MasterCard recently announced the expansion of its intellectual property relationship with First Performance Global. With this, MasterCard will be acquiring an equity stake in First Performance Global. The two financial service providers will begin by working to increase First Performance’s ability to offer payment card issuers and processors self-service tools for cardholders.
First Performance has been using the MasterCard license to design and develop its platform since 2014. With its unique feature, First Performance provides cardholders the ability to personally make decisions about when to “turn on” and “turn off” their credit and debit cards. It also allows them to activate loyalty programs and control where and how their cards can be used through a simple, easy-to-use GogoNogo mobile app.

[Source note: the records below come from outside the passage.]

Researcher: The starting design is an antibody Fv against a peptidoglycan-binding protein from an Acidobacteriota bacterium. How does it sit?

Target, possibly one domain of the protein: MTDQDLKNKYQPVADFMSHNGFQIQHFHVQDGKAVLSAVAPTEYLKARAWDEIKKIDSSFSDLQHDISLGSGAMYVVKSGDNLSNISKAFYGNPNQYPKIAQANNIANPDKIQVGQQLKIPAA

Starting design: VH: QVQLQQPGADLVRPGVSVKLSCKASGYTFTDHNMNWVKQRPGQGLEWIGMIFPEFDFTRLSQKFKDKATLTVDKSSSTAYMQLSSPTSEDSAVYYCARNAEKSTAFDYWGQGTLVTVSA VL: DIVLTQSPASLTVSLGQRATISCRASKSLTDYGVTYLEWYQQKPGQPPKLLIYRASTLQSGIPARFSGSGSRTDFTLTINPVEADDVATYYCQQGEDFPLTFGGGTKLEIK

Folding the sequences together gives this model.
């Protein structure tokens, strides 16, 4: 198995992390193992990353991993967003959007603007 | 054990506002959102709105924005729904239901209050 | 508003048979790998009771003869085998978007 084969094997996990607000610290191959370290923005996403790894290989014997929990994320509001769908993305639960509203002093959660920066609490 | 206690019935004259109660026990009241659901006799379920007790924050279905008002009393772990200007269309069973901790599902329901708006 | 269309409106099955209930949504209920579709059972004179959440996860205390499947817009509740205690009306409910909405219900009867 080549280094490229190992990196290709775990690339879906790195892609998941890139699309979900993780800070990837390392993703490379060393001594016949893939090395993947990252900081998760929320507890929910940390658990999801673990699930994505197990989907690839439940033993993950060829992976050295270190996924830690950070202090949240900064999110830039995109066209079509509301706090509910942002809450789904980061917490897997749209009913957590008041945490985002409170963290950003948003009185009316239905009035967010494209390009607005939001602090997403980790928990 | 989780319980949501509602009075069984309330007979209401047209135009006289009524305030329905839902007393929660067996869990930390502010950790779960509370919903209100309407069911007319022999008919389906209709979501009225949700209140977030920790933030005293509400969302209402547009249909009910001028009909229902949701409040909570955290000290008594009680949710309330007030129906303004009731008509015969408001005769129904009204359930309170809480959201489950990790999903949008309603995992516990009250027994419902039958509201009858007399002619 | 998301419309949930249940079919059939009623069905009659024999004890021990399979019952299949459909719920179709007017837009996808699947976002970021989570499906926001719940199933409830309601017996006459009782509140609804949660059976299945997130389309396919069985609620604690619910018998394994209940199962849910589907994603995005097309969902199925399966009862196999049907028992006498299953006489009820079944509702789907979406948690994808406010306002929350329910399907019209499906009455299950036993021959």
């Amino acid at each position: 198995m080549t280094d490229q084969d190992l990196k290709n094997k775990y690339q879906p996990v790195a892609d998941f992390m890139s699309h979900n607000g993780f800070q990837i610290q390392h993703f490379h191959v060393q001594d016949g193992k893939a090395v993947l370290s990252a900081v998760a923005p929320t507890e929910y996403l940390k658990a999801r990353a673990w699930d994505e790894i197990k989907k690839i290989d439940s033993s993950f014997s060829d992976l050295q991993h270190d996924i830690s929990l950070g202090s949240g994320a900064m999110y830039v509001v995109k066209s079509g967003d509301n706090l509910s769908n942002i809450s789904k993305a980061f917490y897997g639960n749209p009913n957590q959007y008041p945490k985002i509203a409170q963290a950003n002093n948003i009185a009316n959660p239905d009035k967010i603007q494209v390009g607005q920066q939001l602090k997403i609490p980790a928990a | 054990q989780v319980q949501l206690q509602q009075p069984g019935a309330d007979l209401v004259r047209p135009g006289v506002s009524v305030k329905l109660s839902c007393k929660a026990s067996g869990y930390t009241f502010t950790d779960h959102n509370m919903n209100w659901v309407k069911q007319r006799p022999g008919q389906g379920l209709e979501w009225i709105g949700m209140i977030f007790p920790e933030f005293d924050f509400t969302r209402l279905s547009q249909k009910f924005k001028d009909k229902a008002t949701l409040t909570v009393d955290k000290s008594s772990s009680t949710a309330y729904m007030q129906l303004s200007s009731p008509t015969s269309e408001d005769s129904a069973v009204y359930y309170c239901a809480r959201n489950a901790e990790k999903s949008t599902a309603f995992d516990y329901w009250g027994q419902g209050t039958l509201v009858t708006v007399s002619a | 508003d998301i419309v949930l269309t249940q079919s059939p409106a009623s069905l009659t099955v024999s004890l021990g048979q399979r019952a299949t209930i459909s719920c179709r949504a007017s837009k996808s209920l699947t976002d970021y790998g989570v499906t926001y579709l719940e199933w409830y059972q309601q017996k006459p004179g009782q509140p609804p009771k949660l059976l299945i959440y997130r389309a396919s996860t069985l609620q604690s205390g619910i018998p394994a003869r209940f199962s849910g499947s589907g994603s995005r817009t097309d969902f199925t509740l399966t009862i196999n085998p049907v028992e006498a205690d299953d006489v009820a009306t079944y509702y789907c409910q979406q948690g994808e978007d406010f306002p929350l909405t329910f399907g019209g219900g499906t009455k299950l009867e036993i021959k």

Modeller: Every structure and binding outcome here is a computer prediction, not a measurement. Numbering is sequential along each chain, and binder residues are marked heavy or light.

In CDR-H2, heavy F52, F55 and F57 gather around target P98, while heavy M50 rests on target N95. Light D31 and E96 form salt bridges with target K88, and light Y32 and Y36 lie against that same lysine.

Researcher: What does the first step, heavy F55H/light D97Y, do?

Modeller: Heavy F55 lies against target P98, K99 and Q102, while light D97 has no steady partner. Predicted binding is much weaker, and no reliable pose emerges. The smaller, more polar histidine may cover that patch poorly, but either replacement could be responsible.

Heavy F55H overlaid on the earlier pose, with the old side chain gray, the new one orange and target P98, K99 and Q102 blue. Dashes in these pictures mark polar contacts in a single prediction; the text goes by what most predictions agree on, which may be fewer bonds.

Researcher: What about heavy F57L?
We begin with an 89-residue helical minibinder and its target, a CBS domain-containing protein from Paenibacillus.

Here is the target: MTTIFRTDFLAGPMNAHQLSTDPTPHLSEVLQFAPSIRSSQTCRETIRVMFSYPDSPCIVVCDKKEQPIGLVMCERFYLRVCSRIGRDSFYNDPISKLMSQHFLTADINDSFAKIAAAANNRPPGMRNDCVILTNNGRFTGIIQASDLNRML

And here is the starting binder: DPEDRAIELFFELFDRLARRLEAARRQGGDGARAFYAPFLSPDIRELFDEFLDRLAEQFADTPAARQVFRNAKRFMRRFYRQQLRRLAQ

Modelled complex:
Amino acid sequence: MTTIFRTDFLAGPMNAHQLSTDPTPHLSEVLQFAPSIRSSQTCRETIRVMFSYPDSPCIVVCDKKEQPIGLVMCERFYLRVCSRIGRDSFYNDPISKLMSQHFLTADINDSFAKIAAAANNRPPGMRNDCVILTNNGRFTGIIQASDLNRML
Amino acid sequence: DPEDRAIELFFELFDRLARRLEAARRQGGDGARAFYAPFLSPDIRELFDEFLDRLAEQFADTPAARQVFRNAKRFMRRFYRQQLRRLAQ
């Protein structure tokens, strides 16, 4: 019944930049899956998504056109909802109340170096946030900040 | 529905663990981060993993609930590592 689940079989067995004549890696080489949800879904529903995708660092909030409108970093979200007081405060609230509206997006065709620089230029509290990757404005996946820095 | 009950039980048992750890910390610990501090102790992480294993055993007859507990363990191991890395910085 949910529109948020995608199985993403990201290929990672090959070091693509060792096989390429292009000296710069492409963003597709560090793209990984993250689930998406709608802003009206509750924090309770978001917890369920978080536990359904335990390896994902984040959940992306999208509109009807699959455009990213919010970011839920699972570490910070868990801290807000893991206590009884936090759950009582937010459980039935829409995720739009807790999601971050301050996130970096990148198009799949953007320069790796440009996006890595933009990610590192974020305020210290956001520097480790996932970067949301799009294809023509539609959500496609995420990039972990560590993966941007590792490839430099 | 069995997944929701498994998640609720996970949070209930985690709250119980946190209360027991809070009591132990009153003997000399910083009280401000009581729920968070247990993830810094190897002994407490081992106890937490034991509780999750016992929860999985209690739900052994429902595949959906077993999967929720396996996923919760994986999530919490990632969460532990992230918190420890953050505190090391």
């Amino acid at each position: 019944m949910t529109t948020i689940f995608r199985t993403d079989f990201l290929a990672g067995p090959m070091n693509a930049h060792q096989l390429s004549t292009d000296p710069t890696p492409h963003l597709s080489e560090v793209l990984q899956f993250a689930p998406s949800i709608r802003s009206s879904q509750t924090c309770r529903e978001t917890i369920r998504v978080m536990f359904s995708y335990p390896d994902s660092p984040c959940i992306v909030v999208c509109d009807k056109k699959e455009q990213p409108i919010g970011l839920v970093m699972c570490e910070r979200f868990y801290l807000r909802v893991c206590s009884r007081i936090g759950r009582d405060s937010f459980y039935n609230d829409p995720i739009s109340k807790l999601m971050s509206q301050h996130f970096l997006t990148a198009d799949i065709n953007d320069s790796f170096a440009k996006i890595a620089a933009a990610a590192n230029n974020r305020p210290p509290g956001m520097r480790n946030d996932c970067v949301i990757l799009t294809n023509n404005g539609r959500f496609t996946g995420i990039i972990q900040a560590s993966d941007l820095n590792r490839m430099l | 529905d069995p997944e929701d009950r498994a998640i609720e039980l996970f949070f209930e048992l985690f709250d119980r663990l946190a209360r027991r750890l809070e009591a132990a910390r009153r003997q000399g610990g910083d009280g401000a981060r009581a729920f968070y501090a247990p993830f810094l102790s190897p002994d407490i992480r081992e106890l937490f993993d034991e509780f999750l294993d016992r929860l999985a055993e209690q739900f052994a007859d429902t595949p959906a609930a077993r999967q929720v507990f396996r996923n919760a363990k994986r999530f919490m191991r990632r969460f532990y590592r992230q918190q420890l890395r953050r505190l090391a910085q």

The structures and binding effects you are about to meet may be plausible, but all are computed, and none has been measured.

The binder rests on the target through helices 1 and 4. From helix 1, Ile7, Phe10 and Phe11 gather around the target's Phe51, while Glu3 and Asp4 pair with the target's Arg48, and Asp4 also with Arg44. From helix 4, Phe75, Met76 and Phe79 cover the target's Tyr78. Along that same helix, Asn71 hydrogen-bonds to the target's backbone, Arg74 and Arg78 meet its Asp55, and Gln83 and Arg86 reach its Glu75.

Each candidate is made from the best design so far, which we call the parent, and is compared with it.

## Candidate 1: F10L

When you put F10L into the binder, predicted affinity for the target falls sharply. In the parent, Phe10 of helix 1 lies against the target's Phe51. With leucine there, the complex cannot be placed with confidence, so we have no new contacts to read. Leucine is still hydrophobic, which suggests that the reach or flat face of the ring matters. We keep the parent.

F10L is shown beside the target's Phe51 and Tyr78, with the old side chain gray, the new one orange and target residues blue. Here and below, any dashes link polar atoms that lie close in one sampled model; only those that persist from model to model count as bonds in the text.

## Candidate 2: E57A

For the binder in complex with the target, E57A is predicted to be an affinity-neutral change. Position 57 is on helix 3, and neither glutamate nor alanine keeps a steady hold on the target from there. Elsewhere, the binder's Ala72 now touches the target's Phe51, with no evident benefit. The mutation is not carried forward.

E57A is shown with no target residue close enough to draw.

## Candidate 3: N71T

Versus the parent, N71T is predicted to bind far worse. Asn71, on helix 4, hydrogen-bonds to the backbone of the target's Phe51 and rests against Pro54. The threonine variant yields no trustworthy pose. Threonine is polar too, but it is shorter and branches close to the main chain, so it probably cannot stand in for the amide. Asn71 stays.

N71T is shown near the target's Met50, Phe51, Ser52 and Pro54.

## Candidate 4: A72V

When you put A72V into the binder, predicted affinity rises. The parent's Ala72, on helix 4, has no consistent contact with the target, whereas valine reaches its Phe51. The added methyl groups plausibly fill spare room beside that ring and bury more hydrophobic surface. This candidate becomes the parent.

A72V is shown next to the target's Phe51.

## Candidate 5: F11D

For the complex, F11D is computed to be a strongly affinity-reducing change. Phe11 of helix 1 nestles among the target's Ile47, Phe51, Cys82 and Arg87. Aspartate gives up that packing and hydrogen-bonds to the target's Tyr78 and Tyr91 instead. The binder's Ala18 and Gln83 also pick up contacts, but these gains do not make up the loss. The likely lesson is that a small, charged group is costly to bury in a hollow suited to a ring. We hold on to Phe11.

Just last week MasterCard also revealed that it had entered into an agreement to acquire Applied Predictive Technologies (APT) for $600 million, subject to customary purchase price adjustments. The company said that this initiative would help the company deliver differentiated services to merchants complementing its recent acquisition of 5One, a London-based retail consulting and analytics firm.
As with First Performance, it has been reported that MasterCard has entered into this expanded relationship so as to increase card control. With some of First Performance enabled innovative features, MasterCard’s recent collaboration is likely to serve as a win-win for both the companies.
MasterCard recently reported a revenue rise of 2.7 per cent and a 17 per cent rise in profits. In all, the company posted earnings of $1 billion, or 89 cents a share, up from $870 million, or 73 cents a share, in the prior-year period. The company’s anticipation is that there will be "more significant headwinds from (foreign exchange) than we expected in January," said MasterCard Chief Financial Officer Martina Hund-Mejean in a conference call with analysts.